While people are fairly young and the musical composition of their lives is still in its opening bars, they can go about writing it together and exchange motifs (the way Tomas and Sabina exchanged the motif of the bowler hat), but if they meet when they are older, like Franz and Sabina, their musical compositions are more or less complete, and every motif, every object, every word means something different to each of them.
Living for Sabina meant seeing. Seeing is limited by two borders: strong light, which blinds, and total darkness. Perhaps that was what motivated Sabina's distaste for all extremism. Extremes mean borders beyond which life ends, and a passion for extremism, in art and in politics, is a veiled longing for death.
But deep down she said to herself, Franz may be strong, but his strength is directed outward; when it comes to the people he lives with, the people he loves, he's weak. Franz's weakness is called goodness. Franz would never give Sabina orders. He would never command her, as Tomas had, to lay the mirror on the floor and walk back and forth on it naked. Not that he lacks sensuality; he simply lacks the strength to give orders. There are things that can be accomplished only by violence. Physical love is unthinkable without violence.
She answered herself: When graves are covered with stones, the dead can no longer get out.
But the dead can't get out anyway! What difference does it make whether they're covered with soil or stones?

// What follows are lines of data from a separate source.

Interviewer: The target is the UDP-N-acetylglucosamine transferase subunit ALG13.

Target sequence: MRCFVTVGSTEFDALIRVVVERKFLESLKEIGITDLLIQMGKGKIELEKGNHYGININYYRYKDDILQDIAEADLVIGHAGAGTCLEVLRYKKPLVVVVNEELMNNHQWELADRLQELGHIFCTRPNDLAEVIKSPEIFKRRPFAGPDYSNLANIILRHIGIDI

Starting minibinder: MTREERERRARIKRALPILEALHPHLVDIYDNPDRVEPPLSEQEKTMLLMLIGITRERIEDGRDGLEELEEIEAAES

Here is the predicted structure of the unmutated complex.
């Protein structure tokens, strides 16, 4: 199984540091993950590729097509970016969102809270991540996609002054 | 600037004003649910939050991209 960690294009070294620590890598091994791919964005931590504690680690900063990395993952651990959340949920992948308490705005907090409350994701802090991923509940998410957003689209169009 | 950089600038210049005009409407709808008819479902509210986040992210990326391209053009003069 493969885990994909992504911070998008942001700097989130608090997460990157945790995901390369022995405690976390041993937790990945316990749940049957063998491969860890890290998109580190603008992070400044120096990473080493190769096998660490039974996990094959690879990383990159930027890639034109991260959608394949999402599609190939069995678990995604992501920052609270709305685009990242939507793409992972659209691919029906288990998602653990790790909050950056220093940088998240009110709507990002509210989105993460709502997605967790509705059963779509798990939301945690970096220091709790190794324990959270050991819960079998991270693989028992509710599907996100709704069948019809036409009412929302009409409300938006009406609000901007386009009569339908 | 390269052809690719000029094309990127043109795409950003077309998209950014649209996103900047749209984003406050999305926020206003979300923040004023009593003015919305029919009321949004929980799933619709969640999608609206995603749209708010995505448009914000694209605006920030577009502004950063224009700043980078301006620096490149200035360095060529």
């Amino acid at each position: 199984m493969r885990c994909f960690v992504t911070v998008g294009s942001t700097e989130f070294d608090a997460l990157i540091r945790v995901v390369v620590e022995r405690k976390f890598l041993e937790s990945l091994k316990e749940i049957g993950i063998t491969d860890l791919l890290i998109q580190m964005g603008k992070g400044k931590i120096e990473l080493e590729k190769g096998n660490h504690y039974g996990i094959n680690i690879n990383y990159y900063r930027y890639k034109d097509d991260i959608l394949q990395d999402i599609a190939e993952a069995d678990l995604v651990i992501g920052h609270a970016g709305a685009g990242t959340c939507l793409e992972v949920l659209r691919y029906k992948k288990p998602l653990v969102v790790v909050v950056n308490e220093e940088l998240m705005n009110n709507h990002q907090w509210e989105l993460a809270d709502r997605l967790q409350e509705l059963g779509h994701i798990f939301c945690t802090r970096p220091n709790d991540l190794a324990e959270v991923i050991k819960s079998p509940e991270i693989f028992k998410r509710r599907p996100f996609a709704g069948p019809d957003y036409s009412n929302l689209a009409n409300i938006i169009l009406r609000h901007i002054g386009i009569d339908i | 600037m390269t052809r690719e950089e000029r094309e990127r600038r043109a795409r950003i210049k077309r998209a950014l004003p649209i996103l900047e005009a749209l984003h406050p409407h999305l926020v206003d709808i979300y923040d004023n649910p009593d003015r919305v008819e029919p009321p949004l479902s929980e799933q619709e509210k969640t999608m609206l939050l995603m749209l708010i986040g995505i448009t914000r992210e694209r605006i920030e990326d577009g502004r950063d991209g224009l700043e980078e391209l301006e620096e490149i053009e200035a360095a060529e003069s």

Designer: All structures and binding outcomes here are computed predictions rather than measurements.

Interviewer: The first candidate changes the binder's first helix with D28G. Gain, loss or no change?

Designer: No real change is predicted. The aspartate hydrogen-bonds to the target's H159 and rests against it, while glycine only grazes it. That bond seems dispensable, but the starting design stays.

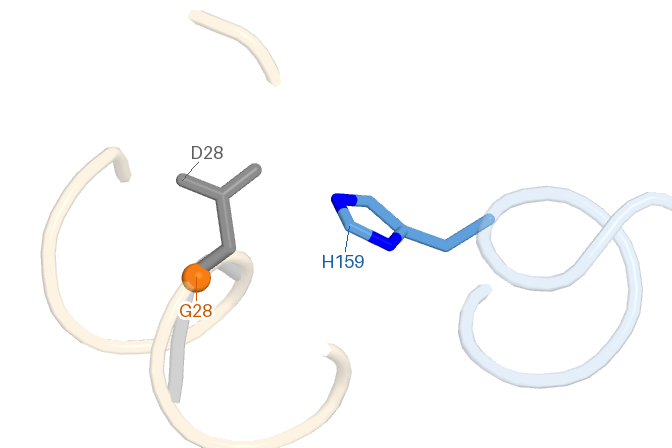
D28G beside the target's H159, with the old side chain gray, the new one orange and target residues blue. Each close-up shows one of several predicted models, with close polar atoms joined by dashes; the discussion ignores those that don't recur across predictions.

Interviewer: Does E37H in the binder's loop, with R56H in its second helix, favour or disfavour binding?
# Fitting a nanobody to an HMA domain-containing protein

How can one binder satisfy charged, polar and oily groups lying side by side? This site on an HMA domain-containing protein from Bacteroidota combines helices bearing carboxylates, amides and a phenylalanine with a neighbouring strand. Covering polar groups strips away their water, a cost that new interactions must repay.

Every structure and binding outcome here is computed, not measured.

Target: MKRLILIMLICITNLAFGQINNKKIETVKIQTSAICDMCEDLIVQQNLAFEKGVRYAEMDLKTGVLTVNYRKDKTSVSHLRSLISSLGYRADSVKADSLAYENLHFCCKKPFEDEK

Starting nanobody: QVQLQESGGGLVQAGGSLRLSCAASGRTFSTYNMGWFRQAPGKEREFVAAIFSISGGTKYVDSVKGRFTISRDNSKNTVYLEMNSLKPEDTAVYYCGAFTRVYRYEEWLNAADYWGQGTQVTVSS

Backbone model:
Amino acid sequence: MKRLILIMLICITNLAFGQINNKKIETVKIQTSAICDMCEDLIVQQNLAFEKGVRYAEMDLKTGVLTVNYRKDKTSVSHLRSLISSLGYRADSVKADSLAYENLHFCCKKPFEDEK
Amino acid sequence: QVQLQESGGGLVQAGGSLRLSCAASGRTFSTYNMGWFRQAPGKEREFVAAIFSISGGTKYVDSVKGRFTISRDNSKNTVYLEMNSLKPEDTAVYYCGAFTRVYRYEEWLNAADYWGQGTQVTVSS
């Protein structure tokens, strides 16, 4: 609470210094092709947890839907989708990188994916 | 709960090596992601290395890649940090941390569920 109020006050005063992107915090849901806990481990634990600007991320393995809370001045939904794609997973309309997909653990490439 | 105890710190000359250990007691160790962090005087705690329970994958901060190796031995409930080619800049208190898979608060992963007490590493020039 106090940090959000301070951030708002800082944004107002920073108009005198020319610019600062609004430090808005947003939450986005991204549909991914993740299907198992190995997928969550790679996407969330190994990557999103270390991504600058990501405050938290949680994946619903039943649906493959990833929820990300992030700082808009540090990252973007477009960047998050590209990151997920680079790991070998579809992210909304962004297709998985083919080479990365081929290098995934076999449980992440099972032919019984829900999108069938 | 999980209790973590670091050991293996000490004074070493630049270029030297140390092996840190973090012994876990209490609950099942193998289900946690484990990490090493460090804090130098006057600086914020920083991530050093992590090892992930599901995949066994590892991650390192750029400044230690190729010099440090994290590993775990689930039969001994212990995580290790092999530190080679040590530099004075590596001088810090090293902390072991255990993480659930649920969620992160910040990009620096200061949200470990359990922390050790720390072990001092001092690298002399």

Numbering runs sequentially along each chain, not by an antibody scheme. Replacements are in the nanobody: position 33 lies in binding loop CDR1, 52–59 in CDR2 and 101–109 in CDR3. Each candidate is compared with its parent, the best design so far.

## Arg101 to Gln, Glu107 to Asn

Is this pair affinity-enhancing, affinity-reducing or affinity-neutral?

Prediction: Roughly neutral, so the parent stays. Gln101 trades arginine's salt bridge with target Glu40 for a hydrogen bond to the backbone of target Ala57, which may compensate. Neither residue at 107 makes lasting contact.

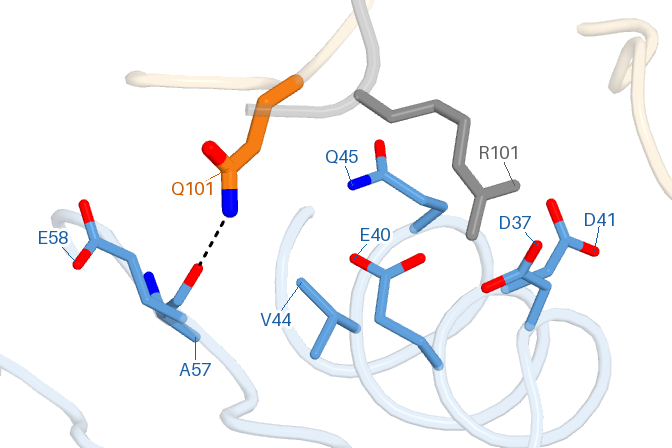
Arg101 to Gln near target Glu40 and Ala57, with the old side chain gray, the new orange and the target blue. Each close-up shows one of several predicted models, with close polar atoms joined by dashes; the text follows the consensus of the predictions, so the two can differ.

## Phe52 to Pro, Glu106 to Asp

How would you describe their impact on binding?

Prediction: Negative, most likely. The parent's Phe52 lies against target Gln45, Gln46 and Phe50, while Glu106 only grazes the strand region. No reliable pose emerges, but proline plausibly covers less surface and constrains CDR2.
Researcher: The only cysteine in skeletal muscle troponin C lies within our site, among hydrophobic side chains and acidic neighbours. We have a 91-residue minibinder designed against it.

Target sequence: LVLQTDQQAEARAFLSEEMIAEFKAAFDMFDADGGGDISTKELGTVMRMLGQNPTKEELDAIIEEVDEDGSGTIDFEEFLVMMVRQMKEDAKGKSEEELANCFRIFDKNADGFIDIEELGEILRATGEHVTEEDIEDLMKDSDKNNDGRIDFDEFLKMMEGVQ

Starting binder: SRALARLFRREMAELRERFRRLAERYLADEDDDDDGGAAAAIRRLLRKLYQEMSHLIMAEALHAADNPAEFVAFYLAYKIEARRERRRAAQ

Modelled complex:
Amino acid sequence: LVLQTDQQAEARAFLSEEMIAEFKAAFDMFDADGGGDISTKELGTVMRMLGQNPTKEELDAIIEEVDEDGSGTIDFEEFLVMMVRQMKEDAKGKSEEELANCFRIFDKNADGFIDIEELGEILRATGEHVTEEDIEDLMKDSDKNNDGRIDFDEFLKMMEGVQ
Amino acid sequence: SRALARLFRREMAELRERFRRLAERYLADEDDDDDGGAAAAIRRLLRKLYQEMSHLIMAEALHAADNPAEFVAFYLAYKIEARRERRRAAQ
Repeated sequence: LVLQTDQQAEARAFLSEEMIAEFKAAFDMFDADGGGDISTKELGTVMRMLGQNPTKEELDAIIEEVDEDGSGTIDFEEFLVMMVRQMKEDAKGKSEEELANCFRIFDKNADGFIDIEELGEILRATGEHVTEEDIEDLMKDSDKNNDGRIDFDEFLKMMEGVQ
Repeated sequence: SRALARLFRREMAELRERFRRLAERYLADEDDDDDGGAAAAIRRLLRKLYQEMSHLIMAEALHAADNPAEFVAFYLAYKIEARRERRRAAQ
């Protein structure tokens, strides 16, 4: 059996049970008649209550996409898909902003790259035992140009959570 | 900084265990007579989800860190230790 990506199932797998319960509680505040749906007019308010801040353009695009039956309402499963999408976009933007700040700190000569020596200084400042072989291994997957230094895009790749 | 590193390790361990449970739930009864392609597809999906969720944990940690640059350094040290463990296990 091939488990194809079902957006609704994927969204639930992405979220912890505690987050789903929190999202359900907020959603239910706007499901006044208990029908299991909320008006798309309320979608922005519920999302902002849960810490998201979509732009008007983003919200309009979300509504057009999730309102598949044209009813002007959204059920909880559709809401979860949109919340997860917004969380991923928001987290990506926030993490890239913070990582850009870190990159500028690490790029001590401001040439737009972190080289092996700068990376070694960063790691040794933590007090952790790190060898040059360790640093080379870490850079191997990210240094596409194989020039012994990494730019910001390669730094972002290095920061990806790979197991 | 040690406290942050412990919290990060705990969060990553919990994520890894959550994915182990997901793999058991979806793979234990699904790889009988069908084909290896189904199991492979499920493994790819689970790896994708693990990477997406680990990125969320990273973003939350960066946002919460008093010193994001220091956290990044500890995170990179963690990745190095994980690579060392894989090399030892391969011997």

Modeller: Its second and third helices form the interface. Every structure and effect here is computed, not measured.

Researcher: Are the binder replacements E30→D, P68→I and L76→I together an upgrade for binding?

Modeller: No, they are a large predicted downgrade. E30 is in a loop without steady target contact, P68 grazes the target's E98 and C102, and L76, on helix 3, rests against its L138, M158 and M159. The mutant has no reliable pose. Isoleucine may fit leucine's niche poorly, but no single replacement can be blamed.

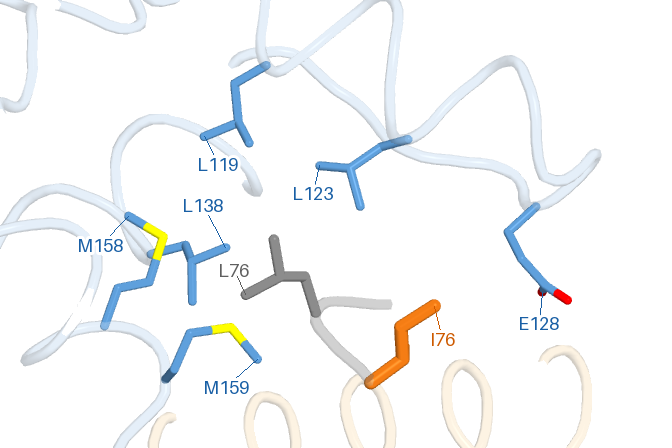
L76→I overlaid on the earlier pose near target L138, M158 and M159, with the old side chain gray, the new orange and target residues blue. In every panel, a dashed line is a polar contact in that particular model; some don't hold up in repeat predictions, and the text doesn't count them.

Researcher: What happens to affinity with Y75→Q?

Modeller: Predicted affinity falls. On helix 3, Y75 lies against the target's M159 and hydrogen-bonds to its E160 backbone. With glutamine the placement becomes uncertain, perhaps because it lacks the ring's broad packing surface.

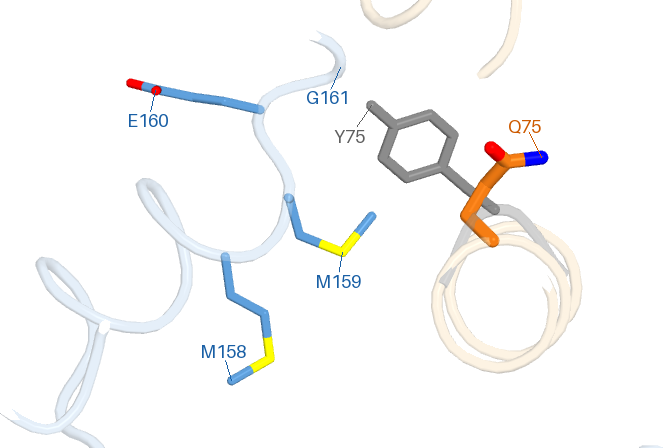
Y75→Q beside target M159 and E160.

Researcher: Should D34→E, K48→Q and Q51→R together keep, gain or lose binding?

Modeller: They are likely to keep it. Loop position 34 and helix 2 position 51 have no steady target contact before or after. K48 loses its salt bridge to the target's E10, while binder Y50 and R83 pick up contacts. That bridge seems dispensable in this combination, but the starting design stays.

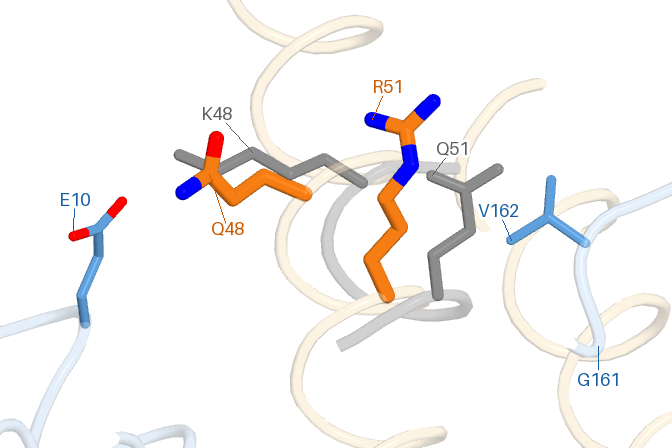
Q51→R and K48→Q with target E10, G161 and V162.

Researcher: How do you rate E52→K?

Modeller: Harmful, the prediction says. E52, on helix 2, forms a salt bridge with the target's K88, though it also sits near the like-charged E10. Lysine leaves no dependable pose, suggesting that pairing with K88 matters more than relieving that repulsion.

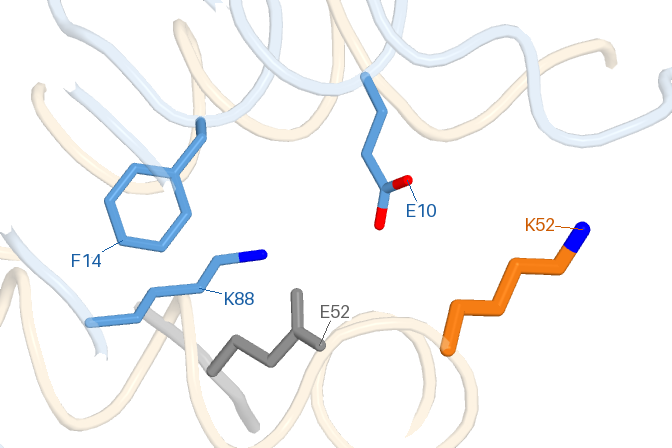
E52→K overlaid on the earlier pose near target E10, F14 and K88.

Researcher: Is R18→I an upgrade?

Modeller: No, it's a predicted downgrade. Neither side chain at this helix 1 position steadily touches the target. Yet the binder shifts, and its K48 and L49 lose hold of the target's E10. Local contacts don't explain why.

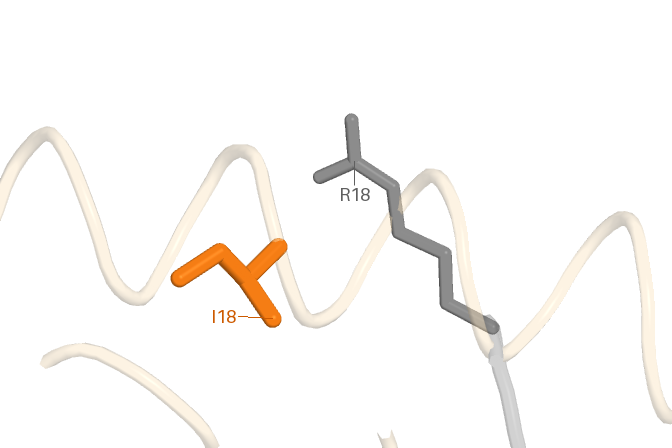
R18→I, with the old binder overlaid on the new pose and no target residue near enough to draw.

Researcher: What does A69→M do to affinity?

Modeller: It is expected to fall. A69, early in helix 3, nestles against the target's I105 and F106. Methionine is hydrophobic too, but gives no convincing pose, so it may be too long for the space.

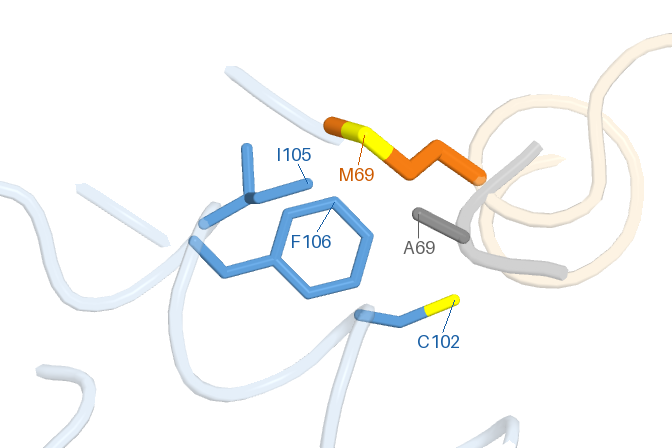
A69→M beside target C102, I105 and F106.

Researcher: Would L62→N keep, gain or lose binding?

The difference is that if a grave is covered with a stone it means we don't want the deceased to come back. The heavy stone tells the deceased, "Stay where you are!"
That made Sabina think about her father's grave. There was soil above his grave with flowers growing out of it and a maple tree reaching down to it, and the roots and flowers offered his corpse a path out of the grave. If her father had been covered with a stone, she would never have been able to communicate with him after he died, and hear his voice in the trees pardoning her.
Anyone who thinks that the Communist regimes of Central Europe are exclusively the work of criminals is overlooking a basic truth: the criminal regimes were made not by criminals but by enthusiasts convinced they had discovered the only road to paradise. They defended that road so valiantly that they were forced to execute many people. Later it became clear that there was no paradise, that the enthusiasts were therefore murderers.
By the word "nonlove" I do not wish to imply that he took a cynical attitude to the young woman, that, as present-day parlance has it, he looked upon her as a sex object; on the contrary, he was quite fond of her, valued her character and intelligence, and was willing to come to her aid if ever she needed him. He was not the one who behaved shamefully towards her; it was his memory, for it was his memory that, unbeknown to him, had excluded her from the sphere of love.
The brain appears to possess a special area which we might call *poetic memory* and which records everything that charms or touches us, that makes our lives beautiful. From the time he met Tereza, no woman had the right to leave the slightest impression on that part of his brain.
"I used to admire believers," Tomas continued. "I thought they had an odd transcendental way of perceiving things which was closed to me. Like clairvoyants, you might say. But my son's experience proves that faith is actually quite a simple matter. He was down and out, the Catholics took him in, and before he knew it, he had faith. So it was gratitude that decided the issue, most likely. Human decisions are terribly simple."
On they danced to the strains of the piano and violin. Tereza leaned her head on Tomas's shoulder. Just as she had when they flew together in the airplane through the storm clouds. She was experiencing the same odd happiness and odd sadness as then. The sadness meant: we are at the last station. The happiness meant: we are together. The sadness was form, the happiness content. Happiness filled the space of sadness.